DOL Issues Final Rule on Independent Contractor Classification under the FLSA

Kollman & Saucier
Kollman & Saucier
02/01/2024

On January 10, 2024, the Department of Labor (DOL) announced its final rule and guidance on how the DOL will analyze if a worker is an employee or independent contractor under the Fair Labor Standards Act (FLSA).  The final rule, which becomes effective on March 11, 2024, will be published in Title 29, Chapter V of the Code of Federal Regulations parts 780, 788, and 795.  This 2024 rule rescinds prior guidance from the DOL issued in 2021 and adopts a six-factor test to analyze the “economic reality” of the worker/business relationship.

Why the Change?

Prior to this rule, the DOL and courts would often apply different analyses to determine if a worker was an employee or an independent contractor.  Prior to the 2021 guidance, the DOL did not have any concrete guidance on how to perform the analysis.  Courts, however, had more than 70 years of case law to build upon decisions from two U.S. Supreme Court Cases:  NLRB v. Hearst Publications, Inc., 322 U.S. 111 (1944) and United States v. Silk, 331 U.S. 704 (1947).  When the Trump administration DOL issued its 2021 guidance, the DOL departed from the court’s multi-factor review, and gave elevated weight to “the nature and degree of the individual’s control over the work” and “the individual’s opportunity for profit or loss.”
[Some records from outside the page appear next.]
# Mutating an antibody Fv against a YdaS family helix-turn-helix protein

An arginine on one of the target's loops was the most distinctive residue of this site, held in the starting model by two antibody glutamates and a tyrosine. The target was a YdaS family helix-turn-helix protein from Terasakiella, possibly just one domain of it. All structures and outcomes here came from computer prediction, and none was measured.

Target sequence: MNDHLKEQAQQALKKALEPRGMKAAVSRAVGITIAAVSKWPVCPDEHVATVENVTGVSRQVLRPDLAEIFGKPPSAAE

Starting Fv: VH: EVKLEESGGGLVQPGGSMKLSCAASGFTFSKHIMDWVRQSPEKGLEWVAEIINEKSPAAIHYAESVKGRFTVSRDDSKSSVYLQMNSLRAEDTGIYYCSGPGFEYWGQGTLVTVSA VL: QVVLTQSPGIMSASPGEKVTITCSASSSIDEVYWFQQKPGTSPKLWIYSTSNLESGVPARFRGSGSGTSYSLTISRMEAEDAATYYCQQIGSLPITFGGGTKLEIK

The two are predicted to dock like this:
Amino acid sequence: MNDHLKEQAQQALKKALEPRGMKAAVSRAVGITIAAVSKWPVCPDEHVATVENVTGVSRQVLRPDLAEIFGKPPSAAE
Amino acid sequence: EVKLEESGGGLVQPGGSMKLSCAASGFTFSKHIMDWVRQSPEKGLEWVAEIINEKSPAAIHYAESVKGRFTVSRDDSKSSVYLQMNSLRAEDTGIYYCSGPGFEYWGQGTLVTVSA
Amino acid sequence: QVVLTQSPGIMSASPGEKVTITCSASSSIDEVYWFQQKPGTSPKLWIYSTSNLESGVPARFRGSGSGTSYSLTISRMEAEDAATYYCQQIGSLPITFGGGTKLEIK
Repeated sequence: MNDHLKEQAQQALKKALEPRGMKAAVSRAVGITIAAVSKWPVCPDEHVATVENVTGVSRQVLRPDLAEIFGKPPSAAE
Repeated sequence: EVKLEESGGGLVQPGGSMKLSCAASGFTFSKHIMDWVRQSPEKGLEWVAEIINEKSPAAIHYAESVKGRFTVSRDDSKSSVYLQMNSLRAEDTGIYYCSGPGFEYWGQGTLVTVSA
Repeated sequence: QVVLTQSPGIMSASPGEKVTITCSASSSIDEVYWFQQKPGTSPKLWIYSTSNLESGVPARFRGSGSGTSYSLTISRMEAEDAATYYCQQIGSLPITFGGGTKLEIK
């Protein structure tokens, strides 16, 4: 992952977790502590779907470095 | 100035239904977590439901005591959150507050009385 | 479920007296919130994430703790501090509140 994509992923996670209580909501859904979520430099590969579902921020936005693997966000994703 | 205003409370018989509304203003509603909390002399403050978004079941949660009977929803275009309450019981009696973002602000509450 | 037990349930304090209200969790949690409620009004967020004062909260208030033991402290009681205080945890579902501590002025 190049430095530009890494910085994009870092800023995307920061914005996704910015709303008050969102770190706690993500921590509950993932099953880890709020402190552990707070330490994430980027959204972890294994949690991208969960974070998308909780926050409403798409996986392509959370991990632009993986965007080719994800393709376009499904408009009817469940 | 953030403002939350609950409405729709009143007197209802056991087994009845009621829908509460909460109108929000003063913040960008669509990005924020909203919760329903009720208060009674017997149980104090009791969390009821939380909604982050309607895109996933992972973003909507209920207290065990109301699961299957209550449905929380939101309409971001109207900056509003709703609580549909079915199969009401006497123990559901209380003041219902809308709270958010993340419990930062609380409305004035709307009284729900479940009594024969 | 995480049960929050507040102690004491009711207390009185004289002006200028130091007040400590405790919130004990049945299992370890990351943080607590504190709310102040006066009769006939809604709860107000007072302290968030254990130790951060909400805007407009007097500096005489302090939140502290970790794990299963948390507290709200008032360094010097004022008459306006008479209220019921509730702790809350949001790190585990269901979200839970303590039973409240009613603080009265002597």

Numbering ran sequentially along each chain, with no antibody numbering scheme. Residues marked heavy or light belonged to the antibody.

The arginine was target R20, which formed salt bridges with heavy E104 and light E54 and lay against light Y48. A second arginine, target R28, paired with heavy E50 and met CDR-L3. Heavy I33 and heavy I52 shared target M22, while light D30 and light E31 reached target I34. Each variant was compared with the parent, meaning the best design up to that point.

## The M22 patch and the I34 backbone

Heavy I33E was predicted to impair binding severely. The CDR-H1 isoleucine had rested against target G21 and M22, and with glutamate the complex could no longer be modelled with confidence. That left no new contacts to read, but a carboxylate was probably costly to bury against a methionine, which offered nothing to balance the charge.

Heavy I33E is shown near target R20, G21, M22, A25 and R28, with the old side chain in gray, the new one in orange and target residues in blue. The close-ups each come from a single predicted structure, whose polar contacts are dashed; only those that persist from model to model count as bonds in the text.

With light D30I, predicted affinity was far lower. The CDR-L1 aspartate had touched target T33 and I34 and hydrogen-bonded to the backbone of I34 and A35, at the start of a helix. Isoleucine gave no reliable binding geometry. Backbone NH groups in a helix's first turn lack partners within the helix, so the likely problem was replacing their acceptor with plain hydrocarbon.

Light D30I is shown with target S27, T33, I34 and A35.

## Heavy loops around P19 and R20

The competing methods of analysis created unpredictability and difficulties for employers.  The DOL could determine a worker was an independent contractor, but the same decision might not stand up if challenged in court under the FLSA.

Analysis Under the New Rule

Now that the DOL has issued a concrete rule, we may have some alignment as the analysis should become easier and more predictable.  Like the courts, the DOL has adopted a six-factor economic realities test.  Under the test, the following factors are considered:

  1. Opportunity for profit or loss depending on managerial skill;
  2. Investments by the worker and the potential employer;
  3. Degree of permanence of the work relationship;
  4. Nature and degree of control;
  5. Extent to which the work performed is an integral part of the potential employer’s business; and
  6. Skill and initiative.

In total, no one factor is dispositive of the circumstances; the totality of the circumstances will determine whether the “economic reality” of the worker/employer relationship is that of an employee or independent contractor.  That is not to say one factor cannot weigh heavily on the ultimate decision.  As the DOL’s FAQ document states:

Different factors might be more or less important in different cases depending on the facts of each individual case.  For example, a factor leaning strongly towards one classification outcome (employee or independent contractor status) could be more relevant in the overall analysis for a particular worker than a different factor which might be a closer call.

Moving Forward

I, for one, am pleased with the DOL’s decision to align itself with the courts.  Harmonizing analysis is not only helpful to lawyers, but it also helps employers make the right decisions.  This new rule has moved in that direction.